Google claims it doesn’t have a monopoly over search, but pays $26 billion to Apple and others for default status, bombshell testimony reveals

Google claims it doesn't have a monopoly over search, but pays $26 billion to Apple and others for default status, bombshell testimony reveals

How the U.S. v. Google antitrust case shakes out remains to be seen, but one thing it’s exposed is just how much the company is willing to pay to be the default search option across devices and platforms. That, of course, is information that Google wants kept private—it argues that disclosure will hurt its ability to negotiate contracts—but the judge in the case, Amit Mehta, wants greater openness in the trial and has ordered that certain numbers be revealed.

As a result, we now know the amount Google paid to be the default search engine in various browsers, phones, and platforms—in one particular year, at least. According to testimony on Friday by Prabhakar Raghavan, a senior executive responsible for search and advertising at Google, the tech giant paid $26.3 billion to other companies for the privilege in 2021. The payments for the defaults, Raghavan added, were the company’s biggest cost. 

The sum is staggering, but seems less so when compared to the revenue that Google earned from search advertising that same year: $146.4 billion. 
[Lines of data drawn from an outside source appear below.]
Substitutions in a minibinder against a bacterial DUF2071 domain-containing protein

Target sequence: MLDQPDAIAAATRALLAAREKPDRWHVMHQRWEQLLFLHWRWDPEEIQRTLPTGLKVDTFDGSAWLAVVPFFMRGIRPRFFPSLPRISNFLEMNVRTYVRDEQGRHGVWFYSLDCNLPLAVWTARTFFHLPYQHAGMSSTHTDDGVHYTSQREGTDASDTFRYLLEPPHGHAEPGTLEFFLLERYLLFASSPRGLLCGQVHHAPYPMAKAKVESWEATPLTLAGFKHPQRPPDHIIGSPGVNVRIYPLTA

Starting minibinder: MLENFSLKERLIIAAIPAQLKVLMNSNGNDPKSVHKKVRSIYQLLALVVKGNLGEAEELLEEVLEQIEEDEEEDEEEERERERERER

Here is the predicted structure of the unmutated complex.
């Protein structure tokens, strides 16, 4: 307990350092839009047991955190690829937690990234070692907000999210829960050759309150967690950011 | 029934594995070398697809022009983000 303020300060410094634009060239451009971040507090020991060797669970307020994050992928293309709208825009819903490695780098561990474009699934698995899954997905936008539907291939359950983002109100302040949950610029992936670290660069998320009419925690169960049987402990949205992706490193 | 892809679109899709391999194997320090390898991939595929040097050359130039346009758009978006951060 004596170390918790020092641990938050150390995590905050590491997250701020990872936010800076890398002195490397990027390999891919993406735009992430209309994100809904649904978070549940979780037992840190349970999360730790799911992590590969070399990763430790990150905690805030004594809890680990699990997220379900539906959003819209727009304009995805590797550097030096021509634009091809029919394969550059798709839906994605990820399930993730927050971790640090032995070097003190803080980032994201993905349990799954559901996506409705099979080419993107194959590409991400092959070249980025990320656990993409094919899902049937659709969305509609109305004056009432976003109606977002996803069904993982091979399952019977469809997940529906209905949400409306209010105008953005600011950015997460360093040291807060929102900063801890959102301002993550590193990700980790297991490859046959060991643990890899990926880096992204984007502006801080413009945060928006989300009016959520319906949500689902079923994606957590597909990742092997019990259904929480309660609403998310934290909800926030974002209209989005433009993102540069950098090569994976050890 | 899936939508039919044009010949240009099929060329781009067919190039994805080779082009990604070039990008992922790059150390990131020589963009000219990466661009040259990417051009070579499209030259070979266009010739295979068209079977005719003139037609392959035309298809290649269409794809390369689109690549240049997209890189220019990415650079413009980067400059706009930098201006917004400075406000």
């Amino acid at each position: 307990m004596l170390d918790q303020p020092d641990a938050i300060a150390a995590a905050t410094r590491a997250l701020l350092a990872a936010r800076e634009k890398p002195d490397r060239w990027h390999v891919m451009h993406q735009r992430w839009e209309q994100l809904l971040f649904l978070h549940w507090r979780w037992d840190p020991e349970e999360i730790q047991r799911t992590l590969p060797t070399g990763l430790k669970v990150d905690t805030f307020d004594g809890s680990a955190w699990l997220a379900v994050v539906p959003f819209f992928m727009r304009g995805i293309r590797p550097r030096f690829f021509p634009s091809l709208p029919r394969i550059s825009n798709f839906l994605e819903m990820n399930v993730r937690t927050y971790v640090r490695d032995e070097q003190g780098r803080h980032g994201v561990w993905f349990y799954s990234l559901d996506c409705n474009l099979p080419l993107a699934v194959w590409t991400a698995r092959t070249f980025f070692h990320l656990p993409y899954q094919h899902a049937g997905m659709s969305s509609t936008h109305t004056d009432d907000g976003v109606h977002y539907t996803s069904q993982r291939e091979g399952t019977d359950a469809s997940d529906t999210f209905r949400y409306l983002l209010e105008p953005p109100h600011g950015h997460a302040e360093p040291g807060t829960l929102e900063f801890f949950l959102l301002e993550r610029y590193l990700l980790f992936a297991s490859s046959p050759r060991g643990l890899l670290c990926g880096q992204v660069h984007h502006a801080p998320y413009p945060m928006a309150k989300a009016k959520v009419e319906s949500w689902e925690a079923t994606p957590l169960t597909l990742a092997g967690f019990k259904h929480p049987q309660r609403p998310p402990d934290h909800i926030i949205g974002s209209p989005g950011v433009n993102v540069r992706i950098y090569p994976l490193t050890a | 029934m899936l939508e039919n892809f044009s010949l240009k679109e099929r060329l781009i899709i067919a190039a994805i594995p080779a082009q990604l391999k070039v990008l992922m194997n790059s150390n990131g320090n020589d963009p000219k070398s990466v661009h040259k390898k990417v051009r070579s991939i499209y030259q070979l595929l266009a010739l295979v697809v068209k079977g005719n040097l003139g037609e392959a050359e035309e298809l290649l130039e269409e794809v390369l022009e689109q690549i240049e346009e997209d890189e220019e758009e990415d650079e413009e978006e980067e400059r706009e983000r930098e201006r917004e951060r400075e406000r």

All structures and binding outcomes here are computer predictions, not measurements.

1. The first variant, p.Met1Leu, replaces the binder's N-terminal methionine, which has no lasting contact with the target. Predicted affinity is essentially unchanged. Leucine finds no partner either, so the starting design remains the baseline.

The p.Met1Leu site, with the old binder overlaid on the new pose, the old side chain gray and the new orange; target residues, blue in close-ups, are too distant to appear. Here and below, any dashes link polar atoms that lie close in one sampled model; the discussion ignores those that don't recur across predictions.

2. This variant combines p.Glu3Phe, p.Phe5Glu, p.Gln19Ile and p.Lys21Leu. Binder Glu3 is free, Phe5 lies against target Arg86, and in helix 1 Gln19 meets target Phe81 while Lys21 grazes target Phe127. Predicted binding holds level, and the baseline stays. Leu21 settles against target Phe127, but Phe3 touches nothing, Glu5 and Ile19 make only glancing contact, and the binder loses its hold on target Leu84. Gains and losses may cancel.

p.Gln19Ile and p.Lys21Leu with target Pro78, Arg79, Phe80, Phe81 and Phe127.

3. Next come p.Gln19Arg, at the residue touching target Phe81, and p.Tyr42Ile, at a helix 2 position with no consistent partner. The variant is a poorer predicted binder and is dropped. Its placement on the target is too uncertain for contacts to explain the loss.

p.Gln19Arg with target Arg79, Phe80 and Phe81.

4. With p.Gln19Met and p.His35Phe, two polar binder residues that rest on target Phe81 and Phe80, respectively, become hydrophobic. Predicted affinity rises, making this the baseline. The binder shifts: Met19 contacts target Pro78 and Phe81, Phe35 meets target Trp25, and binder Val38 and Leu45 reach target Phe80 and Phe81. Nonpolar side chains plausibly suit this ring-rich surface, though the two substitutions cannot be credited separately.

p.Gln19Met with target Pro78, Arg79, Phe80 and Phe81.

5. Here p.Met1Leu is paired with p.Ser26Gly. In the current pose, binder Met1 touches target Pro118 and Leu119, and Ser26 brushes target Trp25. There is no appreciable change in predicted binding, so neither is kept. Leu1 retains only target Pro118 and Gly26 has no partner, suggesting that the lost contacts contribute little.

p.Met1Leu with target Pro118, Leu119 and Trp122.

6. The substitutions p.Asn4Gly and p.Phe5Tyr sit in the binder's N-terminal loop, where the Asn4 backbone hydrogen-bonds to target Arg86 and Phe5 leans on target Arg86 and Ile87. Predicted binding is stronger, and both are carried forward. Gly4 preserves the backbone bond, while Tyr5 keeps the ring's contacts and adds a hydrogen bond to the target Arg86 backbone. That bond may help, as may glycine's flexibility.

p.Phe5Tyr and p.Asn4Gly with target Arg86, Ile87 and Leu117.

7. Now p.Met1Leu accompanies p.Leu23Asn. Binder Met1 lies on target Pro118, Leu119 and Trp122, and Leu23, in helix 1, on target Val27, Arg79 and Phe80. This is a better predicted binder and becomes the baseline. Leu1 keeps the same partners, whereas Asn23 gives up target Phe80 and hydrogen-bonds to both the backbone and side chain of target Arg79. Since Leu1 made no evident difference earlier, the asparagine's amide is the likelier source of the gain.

When approached by Fortune, Google pointed to its trial response, in which Kent Walker, president of global affairs, argues that “our success comes down to the quality of our products, not the quantity of our contracts.” 

But, obviously, Google bids on the default settings because they do matter, as spokesperson Peter Schottenfels acknowledged to the New York Times. And as Walker writes: “Browser makers like Apple and Mozilla choose to feature a default search engine. They open competition for the default and pick the best search provider for their users. We compete hard for that placement, so that users can easily access Google Search.”
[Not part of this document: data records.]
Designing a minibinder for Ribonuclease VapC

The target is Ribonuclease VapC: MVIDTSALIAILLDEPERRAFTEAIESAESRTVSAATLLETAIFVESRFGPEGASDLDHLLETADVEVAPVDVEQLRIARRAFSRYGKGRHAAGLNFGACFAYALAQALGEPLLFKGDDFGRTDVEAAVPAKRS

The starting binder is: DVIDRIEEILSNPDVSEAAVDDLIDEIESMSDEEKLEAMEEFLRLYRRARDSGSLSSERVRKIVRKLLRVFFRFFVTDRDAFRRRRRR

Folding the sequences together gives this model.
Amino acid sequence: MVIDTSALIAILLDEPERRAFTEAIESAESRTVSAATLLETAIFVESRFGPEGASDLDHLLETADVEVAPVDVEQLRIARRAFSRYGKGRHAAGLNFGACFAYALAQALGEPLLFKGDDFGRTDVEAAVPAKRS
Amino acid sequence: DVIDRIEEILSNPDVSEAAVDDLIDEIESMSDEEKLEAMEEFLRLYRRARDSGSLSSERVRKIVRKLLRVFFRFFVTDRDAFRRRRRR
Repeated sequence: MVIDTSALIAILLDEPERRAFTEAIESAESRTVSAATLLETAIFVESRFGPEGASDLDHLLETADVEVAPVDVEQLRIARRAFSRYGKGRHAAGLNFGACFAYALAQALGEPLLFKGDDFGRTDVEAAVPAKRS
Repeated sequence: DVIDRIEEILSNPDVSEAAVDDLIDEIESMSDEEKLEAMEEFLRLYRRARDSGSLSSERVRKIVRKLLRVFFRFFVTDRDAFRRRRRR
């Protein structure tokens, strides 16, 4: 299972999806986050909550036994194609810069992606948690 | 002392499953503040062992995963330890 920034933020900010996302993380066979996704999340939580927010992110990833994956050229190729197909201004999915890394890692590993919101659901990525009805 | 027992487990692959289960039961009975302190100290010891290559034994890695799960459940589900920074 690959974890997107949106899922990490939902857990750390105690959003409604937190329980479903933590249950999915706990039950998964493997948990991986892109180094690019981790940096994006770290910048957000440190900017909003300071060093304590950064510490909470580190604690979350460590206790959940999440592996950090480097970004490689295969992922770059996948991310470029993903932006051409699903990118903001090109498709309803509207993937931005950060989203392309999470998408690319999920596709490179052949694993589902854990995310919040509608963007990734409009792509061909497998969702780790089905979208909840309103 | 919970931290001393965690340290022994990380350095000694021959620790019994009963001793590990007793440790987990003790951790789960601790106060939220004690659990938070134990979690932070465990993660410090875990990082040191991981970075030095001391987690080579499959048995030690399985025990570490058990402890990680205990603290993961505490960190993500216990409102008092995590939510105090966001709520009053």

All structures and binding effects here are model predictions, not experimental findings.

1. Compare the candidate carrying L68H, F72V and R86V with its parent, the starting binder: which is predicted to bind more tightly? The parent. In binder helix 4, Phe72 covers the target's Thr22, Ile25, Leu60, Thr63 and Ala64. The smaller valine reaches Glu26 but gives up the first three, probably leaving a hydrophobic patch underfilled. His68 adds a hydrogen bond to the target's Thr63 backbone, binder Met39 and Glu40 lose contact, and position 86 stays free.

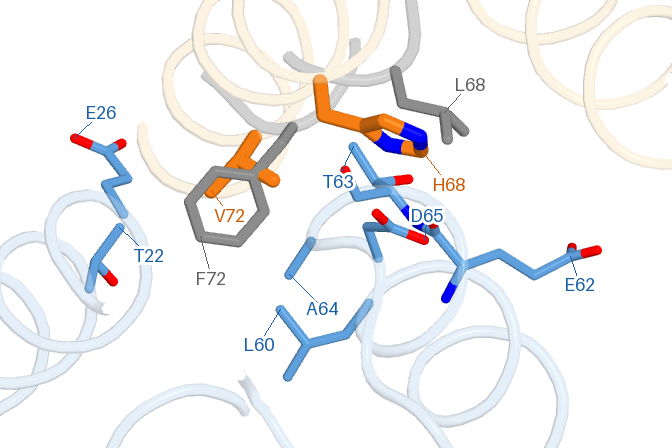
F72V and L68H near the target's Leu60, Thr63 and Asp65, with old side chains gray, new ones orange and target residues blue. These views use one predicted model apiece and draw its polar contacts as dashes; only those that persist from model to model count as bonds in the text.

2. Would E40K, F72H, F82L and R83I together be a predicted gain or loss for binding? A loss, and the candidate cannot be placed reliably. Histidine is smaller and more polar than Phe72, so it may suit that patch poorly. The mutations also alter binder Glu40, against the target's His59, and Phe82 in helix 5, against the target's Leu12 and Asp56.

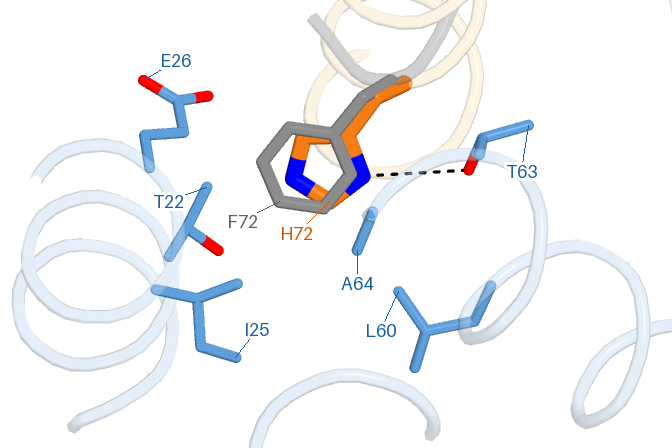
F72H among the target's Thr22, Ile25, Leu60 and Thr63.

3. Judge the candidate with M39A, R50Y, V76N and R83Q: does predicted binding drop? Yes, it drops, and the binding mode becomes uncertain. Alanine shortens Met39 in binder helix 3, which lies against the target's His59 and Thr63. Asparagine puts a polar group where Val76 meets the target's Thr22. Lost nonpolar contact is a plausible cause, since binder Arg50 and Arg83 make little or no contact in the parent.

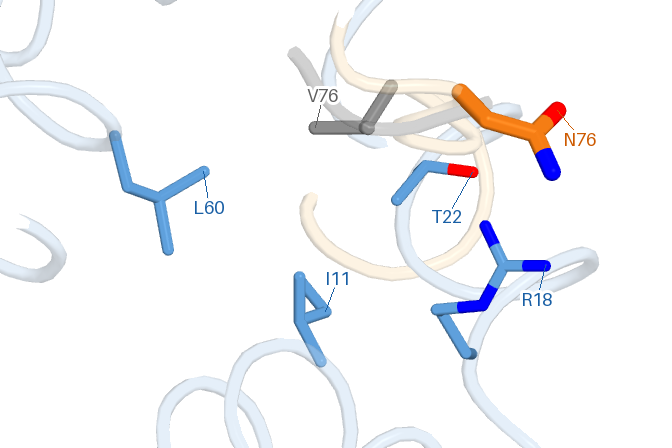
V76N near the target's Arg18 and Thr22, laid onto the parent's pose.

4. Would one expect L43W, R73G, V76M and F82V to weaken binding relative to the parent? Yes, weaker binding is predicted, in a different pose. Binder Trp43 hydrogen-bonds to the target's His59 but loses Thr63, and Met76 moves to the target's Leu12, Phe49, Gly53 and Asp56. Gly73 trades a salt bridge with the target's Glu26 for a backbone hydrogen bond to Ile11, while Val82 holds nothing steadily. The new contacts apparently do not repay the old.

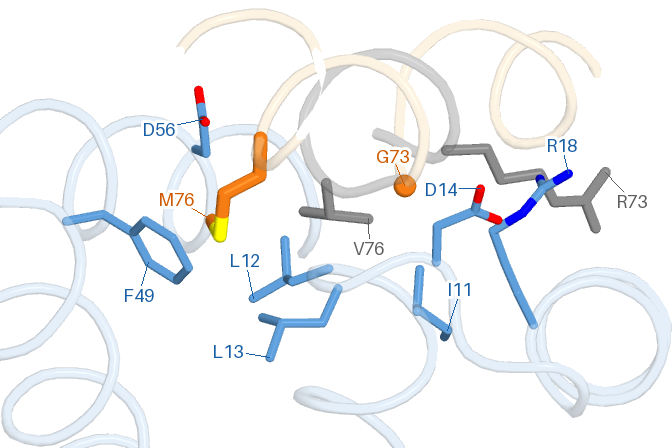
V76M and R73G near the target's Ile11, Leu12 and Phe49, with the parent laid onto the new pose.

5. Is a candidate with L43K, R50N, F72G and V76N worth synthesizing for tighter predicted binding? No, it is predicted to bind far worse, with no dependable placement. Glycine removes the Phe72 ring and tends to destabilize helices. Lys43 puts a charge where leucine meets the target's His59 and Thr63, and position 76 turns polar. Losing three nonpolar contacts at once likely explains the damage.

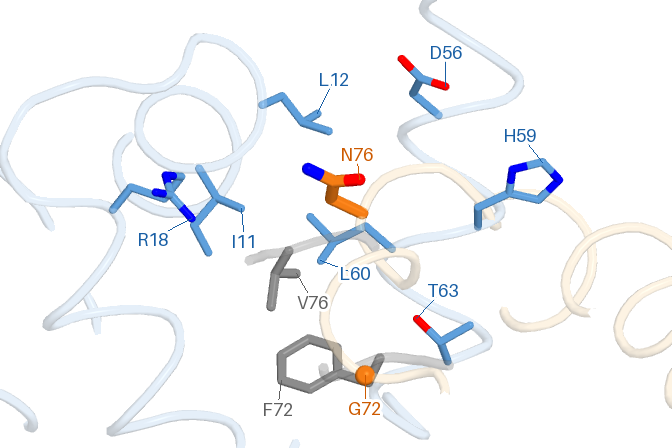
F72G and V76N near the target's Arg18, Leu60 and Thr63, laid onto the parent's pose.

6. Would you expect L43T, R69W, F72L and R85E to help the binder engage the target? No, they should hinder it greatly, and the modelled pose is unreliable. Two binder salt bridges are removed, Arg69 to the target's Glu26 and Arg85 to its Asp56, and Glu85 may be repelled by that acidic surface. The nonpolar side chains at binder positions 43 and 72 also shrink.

The question at hand is whether the deals Google has struck with Apple and others are anticompetitive.

“This case is about the future of the internet and whether Google’s search engine will ever face meaningful competition,” Kenneth Dintzer, the Justice Department’s lead litigator, said during opening arguments last month. As far back as 2010, he argues, Google has maintained an illegal monopoly, with its role as the default engine across much of the internet being a key factor.

One upshot of the trial could be that the tech giant is forced to stop paying companies to make Google the default on various devices. Critics, meanwhile, contend the government should force Google to make it easier for Android users to set the default to rival services.

Another revelation from the trial suggesting how important defaults are to Google was highlighted by The Verge. Jim Kolotouros, vice president  of Android platform partnerships, wrote in an internal email in 2020: “Chrome exists to serve Google search. If it cannot do that because it is regulated to be set by the user, the value of users using Chrome goes to almost zero (for me).”